Of course there are success stories – where the X, Y and Z have happened. The automobile industry is a good example: How Thailand, for instance, has benefited from being a single production base with the supply of parts from other Asean countries which are able to cross borders without tariff charges and other impediments. Indeed businesses have benefited from the Afta (Asean Free Trade Agreement) through the Common Effective Preferential Tariff (CEPT) since 2010 to the extent that among the Asean-6 there are near-zero tariffs, while the Asean-4 (Cambodia, Laos, Myanmar and Vietnam) have been given until 2018 to reach that level – although they were required to sign the Afta to become members of Asean nevertheless.
But, let us be reminded, non-tariff barriers and other measures do exist, and objectives such as free movement of skilled labour and free movement of capital and investment are far from been achieved.
I don’t think the perfect 10 AEC is achievable by the end of 2015. However as much as possible can be achieved if the following steps are taken with sincere focused effort:
1. As the chair of Asean, Malaysia has announced there will be a stock-take of what has really been achieved so far. This is excellent, but the stock-take must be rigorous and involve the private sector. In my various capacities as chair of Asean Business Advisory Council, chairman of CIMB Asean Research Institute and president of the ABC, we are assisting in the process.
2. What can be achieved before the end of 2015 should be identified early with clear timelines on what needs to be done. In this connection the LTB reports I have referred to are a good place to start, but we have to factor in time, priorities and the decision-making process.
3. In respect of infrastructure development and harmonised regulation, the benefits of an integrated financial services sector and capital markets should be recognised as fundamental to driving Asean economies and needs.
I am not sure Asean leaders recognise this as they try to protect and develop nascent financial services and capital markets sectors. A lot of time would have been wasted before those minor markets are seen to have failed to attract capital and investment because of lack of size, liquidity and recognised regulatory standards. In the relevant sectoral LTB reports we have recommended that an expert financial services and capital market group be allowed to work through the Asean secretariat to reach Asean leaders to propose the way forward for financial services and capital market integration.
4. Asean leaders must be less reticent and more demanding of AEC objectives being fulfilled. The organisation’s and their credibility are at stake. Decisions must be made, not further studies by working groups and kicking the ball to long grass.
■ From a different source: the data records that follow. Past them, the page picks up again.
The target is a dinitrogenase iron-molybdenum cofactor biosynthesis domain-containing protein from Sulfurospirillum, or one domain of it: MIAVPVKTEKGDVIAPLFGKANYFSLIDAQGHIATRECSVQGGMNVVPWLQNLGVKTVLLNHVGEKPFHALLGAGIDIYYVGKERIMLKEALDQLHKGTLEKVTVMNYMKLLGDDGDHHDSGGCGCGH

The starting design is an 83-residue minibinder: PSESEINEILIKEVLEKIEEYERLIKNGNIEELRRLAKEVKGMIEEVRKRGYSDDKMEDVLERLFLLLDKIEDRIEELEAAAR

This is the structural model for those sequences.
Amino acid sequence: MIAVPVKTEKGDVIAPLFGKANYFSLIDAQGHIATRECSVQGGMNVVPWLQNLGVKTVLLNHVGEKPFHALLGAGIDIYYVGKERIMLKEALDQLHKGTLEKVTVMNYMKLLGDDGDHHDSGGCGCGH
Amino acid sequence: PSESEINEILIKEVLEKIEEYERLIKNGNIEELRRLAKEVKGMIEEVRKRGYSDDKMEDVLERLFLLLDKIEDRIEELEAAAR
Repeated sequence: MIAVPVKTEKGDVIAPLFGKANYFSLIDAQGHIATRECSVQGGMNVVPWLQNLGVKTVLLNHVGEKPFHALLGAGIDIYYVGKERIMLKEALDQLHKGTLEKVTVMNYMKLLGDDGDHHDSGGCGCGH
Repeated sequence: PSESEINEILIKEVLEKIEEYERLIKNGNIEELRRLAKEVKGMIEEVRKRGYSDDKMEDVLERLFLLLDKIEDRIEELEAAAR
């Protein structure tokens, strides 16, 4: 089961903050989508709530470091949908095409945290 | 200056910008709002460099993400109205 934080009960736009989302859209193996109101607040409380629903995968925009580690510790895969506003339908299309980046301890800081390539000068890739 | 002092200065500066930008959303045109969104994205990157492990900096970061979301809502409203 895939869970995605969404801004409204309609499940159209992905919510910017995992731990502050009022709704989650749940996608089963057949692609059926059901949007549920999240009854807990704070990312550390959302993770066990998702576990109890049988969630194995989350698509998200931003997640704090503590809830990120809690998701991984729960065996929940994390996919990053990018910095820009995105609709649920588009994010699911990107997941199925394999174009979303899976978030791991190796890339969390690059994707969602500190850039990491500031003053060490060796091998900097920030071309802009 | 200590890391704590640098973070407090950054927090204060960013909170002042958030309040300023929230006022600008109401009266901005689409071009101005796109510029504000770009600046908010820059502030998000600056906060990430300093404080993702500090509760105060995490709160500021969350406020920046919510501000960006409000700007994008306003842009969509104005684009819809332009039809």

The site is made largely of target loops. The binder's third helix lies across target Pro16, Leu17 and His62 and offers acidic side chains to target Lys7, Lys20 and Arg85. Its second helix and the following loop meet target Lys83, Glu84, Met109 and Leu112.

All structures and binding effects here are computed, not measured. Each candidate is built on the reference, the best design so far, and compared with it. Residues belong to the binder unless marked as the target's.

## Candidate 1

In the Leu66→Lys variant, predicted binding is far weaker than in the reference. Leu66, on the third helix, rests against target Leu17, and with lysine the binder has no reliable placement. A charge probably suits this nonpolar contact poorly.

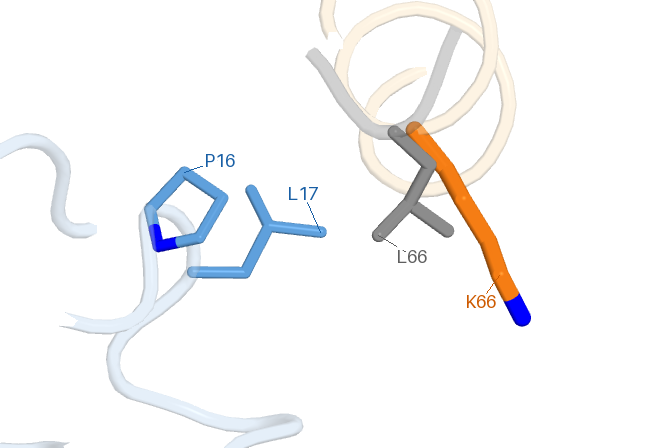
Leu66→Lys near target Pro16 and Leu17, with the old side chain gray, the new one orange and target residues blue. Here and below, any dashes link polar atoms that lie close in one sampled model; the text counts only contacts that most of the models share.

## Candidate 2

All Asean member states must remember they have already invited the world to come to the region to invest and trade through various free trade agreements and non-Asean companies are already here in full force. They had better wake up to this fact and not see the AEC as being a special threat to them. The SMEs that are now seen as threatened by the AEC are already threatened if they do not become more competitive, with or without government help. We cannot talk about the globalised world economy and forget about its implications – or only remember them against the AEC. This is anti-Asean!
The issues around achievement of the Asean community, any community, are complex. Strict definitional and epistemological discourse would render it not possible to call it a community. But then, where is there one in Socratic perfection?
Nevertheless, even in its own definitional terms – largely quantitative with respect to the AEC – the notion of an Asean community falls short. Therefore there must be a regroup of thought and leadership for the big 2015 announcement and, perhaps more importantly now, on the post-2015 Asean community.
Tan Sri Dr Munir Majid, chairman of Bank Muamalat and visiting senior fellow at LSE Ideas (Centre for International Affairs, Diplomacy and Strategy), is also chairman of CIMB Asean Research Institute.